Exercise requirements: Restate word for word the lines of the records below, starting at the line that contains "# Side-chain changes" and ending at the line that contains "All structures and effects", with both of those lines included and nothing else.
Information provided Block Start
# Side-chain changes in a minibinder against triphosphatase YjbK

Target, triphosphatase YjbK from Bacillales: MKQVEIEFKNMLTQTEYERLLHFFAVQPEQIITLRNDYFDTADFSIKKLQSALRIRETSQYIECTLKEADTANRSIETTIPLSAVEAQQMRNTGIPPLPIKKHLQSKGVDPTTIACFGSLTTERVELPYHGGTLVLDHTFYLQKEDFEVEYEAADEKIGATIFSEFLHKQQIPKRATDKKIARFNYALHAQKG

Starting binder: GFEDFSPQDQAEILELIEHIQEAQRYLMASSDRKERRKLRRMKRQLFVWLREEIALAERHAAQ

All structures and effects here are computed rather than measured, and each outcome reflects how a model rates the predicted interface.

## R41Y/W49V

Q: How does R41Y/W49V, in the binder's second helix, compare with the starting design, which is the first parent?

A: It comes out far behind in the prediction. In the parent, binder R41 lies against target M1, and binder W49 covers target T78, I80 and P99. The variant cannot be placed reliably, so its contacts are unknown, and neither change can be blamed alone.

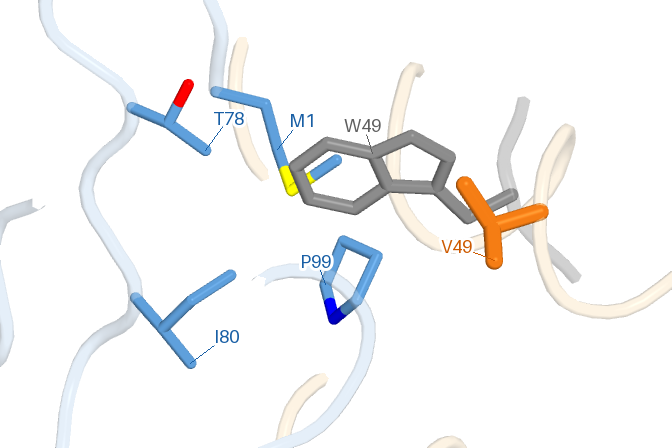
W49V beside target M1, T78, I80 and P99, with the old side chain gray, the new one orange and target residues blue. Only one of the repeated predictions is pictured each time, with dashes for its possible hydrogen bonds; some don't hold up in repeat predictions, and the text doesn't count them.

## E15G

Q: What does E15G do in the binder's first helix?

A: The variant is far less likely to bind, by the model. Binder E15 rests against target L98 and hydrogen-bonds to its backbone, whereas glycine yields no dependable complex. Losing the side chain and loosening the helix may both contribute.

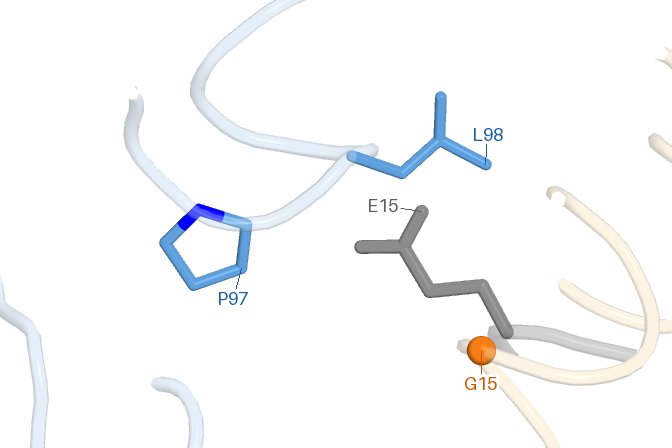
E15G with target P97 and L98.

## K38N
Information provided Block End
Information provided Block Start
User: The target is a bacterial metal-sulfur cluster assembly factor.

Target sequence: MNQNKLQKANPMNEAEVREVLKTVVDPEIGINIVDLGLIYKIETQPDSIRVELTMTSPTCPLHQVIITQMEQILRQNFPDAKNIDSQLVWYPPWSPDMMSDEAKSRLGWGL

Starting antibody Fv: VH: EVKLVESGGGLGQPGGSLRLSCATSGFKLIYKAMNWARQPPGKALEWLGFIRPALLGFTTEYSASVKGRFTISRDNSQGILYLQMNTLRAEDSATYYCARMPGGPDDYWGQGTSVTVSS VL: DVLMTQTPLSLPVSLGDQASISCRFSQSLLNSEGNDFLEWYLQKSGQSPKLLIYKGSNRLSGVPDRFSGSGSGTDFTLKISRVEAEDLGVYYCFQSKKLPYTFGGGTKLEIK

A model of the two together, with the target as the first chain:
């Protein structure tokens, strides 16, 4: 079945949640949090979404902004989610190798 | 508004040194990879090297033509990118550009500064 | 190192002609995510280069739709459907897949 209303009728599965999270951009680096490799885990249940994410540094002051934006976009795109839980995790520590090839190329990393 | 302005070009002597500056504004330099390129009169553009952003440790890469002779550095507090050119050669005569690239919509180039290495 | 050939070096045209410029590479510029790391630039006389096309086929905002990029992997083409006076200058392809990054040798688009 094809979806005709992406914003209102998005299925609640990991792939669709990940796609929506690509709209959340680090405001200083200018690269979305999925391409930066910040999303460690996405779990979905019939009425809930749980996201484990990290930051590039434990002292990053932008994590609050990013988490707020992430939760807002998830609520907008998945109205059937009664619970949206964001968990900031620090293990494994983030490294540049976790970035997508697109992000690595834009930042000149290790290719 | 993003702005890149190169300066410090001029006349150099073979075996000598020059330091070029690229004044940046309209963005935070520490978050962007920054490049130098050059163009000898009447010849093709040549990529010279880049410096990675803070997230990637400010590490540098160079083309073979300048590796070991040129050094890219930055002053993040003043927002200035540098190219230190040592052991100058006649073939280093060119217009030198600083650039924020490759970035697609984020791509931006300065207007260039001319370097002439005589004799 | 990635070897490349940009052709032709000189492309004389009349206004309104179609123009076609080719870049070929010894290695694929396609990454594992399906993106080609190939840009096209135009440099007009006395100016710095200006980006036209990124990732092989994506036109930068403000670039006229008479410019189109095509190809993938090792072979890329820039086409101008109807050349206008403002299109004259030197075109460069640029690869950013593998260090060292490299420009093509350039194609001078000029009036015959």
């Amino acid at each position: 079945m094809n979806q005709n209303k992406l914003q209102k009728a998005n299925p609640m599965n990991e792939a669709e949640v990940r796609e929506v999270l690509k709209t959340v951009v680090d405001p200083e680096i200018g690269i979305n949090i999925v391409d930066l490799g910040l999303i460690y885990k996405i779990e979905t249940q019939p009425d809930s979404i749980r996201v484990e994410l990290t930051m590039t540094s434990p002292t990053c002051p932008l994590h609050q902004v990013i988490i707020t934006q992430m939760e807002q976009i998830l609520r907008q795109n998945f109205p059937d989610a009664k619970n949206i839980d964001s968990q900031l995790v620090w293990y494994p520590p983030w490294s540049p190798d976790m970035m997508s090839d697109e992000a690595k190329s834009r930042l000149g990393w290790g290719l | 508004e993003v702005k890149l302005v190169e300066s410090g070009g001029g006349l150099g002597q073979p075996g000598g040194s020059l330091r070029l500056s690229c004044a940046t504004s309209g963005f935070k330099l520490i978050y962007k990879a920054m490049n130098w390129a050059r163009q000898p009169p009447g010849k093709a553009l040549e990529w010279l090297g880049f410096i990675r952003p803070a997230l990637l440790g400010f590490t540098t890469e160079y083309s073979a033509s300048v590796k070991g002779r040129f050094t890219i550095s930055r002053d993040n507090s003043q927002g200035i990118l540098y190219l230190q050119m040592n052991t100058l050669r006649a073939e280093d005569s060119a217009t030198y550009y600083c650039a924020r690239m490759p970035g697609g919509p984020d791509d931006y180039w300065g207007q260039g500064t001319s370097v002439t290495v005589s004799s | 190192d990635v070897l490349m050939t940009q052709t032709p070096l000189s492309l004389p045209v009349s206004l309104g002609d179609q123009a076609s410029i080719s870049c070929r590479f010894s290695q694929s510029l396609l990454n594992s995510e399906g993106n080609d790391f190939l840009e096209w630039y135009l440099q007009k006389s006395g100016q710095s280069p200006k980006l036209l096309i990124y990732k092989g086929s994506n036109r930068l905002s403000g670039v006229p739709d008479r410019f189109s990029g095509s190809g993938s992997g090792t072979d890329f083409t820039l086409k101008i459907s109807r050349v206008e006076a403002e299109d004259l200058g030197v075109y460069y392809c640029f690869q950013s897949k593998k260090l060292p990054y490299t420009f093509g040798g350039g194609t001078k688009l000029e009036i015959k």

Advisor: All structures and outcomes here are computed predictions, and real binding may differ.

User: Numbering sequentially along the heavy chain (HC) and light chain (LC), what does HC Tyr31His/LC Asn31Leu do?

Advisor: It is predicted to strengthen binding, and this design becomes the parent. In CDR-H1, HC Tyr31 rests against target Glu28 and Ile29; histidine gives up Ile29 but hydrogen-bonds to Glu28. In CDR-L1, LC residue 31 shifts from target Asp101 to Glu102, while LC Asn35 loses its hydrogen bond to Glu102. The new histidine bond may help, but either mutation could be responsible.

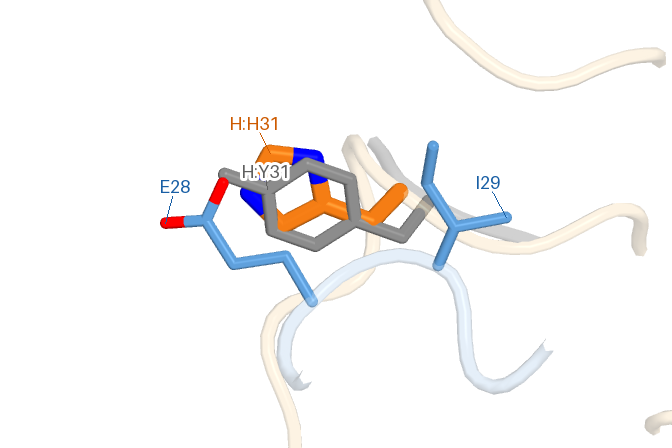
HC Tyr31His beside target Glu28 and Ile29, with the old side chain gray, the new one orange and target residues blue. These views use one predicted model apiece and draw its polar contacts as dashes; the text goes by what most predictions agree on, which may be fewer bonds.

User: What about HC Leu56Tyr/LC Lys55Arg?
Information provided Block End
Reply:
# Side-chain changes in a minibinder against triphosphatase YjbK

Target, triphosphatase YjbK from Bacillales: MKQVEIEFKNMLTQTEYERLLHFFAVQPEQIITLRNDYFDTADFSIKKLQSALRIRETSQYIECTLKEADTANRSIETTIPLSAVEAQQMRNTGIPPLPIKKHLQSKGVDPTTIACFGSLTTERVELPYHGGTLVLDHTFYLQKEDFEVEYEAADEKIGATIFSEFLHKQQIPKRATDKKIARFNYALHAQKG

Starting binder: GFEDFSPQDQAEILELIEHIQEAQRYLMASSDRKERRKLRRMKRQLFVWLREEIALAERHAAQ

All structures and effects here are computed rather than measured, and each outcome reflects how a model rates the predicted interface.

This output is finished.